Task details: Determine how many lines of the entries that follow contain "Should", and respond with that number alone.

Extracted information:
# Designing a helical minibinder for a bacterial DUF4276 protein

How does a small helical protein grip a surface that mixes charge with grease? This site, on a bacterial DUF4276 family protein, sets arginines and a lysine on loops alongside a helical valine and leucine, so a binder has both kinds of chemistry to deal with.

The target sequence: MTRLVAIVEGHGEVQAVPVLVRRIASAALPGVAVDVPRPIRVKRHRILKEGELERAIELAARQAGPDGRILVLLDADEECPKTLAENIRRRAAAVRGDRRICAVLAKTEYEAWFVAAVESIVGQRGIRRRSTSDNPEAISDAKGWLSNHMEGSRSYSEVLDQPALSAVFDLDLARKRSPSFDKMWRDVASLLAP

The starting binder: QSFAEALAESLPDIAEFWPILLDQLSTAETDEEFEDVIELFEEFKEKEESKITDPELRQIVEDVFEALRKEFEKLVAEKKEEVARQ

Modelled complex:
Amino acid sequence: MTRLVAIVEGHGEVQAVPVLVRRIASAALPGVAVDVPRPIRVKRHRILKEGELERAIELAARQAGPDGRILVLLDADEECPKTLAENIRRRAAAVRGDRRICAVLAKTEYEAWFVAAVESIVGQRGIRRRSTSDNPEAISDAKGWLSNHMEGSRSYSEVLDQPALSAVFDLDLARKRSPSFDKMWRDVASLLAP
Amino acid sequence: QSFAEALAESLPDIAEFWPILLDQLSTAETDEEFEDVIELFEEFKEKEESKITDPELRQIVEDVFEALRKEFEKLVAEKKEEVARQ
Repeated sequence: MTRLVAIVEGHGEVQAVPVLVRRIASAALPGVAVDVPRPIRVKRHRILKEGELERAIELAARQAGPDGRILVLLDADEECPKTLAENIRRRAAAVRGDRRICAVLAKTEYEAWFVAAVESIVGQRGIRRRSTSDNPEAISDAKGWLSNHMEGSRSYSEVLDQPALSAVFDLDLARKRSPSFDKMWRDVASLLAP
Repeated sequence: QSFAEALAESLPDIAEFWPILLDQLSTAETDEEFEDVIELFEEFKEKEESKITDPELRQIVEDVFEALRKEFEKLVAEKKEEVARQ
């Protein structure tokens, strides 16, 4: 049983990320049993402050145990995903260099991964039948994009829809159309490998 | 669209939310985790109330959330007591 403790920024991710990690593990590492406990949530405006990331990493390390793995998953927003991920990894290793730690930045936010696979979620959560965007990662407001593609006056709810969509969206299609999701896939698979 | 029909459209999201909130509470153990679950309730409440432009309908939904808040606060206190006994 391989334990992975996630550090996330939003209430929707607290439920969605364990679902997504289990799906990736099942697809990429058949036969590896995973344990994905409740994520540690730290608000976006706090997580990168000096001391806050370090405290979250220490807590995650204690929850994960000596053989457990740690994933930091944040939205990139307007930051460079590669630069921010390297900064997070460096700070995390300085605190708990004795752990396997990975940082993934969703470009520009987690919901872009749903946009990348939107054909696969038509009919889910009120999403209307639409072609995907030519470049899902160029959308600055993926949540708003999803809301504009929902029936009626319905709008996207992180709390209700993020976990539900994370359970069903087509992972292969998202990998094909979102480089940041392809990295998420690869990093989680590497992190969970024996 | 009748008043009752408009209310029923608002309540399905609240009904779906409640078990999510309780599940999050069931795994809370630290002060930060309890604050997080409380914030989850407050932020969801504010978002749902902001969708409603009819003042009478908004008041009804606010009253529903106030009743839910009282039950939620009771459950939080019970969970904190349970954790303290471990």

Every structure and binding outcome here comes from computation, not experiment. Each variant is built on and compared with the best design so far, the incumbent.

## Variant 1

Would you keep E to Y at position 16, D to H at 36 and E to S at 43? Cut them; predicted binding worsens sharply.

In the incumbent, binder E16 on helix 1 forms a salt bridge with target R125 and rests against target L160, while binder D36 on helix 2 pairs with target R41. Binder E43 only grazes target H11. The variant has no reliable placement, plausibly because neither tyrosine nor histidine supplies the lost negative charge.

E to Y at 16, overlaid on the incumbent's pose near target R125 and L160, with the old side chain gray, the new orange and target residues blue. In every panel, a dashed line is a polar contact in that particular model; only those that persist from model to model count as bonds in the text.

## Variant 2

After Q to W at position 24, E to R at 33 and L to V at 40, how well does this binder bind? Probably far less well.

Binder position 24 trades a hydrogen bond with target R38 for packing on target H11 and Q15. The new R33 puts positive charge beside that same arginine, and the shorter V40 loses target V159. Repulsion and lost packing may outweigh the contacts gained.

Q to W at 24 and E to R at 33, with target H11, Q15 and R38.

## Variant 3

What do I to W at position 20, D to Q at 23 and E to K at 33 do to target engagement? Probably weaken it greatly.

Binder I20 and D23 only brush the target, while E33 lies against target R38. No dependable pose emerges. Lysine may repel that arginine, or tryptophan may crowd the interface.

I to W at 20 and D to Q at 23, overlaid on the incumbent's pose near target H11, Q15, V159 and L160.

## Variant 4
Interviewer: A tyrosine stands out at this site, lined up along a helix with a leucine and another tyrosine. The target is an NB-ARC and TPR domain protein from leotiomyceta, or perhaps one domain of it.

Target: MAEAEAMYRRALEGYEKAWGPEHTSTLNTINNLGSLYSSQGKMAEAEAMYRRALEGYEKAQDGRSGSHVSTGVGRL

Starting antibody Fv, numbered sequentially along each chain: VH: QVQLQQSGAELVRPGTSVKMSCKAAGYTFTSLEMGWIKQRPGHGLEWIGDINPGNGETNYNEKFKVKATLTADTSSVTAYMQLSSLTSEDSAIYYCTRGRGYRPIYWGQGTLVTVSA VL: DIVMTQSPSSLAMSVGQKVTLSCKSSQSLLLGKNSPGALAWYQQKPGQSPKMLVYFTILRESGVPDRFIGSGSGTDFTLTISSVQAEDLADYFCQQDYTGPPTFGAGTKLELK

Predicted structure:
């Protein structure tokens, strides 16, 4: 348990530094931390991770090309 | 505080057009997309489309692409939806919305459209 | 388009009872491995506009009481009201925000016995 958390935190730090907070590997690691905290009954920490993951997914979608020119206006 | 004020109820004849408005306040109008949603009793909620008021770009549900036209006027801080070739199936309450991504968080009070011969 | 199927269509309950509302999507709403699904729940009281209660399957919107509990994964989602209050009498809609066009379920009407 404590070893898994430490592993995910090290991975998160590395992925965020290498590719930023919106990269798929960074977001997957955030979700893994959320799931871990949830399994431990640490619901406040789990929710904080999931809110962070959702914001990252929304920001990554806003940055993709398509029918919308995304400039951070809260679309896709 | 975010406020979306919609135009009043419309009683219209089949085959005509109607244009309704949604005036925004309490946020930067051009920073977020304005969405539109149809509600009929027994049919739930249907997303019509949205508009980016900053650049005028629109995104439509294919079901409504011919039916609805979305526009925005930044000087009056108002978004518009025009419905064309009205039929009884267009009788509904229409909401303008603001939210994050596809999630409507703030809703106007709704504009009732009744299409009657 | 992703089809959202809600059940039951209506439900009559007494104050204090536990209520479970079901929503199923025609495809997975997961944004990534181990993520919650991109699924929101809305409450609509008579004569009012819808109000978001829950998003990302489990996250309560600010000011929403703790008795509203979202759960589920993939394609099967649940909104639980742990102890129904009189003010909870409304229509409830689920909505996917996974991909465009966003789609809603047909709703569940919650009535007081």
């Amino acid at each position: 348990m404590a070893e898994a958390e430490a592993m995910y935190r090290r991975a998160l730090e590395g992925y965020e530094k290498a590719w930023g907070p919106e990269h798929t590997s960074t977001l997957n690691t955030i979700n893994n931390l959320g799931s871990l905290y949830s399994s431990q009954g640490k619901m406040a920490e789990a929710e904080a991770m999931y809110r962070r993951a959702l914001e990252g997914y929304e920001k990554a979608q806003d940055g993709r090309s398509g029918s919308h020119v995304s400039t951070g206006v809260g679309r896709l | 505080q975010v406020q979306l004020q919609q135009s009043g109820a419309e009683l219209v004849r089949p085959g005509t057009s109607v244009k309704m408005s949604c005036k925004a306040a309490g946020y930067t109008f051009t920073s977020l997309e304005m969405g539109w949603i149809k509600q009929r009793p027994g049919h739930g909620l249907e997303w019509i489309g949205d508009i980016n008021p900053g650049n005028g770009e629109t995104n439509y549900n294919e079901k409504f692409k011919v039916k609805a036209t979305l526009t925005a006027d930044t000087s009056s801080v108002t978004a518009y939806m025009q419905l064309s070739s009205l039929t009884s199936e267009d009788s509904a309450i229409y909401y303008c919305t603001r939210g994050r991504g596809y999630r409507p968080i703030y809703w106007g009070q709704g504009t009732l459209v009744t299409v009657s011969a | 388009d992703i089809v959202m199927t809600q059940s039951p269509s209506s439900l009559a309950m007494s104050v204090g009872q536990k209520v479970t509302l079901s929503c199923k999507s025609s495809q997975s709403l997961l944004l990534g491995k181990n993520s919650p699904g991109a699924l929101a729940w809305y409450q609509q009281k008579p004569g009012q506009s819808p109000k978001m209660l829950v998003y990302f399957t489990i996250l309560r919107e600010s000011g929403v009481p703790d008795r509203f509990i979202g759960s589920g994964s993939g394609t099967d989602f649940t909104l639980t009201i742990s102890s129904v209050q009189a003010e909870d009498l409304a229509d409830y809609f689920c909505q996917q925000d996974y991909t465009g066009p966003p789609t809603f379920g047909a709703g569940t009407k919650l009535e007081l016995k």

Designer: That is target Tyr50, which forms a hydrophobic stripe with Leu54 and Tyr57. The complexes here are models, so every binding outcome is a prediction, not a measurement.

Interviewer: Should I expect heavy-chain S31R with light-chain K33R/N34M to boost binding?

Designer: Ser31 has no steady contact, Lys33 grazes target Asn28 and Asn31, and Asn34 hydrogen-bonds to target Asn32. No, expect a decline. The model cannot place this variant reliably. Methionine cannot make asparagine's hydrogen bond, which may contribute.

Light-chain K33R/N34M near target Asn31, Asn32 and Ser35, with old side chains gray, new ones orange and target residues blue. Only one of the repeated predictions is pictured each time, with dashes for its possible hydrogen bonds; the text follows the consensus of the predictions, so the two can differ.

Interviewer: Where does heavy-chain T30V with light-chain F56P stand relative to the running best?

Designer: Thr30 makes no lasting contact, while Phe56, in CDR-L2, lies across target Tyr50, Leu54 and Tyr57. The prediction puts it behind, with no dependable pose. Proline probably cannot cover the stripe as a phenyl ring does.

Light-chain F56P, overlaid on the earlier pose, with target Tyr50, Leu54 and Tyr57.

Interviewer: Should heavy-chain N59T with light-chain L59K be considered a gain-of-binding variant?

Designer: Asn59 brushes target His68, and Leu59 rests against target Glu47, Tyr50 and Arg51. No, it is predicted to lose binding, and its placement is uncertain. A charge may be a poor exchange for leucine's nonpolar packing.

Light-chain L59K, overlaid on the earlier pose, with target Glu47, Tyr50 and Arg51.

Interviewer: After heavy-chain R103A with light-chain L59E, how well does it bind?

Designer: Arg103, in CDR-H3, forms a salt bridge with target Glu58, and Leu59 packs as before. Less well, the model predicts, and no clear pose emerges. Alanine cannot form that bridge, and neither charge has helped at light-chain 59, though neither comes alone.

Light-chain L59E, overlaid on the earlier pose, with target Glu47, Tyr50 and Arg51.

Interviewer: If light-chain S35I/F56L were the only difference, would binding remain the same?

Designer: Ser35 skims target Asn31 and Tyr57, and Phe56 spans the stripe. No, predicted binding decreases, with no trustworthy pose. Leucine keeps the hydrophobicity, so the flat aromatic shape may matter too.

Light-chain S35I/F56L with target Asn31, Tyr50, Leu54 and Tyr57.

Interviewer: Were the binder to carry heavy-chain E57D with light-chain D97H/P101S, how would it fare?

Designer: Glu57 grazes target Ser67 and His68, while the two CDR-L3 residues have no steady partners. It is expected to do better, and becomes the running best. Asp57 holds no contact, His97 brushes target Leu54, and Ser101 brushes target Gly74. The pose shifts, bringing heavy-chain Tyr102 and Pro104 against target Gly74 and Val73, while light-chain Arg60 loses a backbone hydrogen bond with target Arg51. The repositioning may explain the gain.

Reply: 2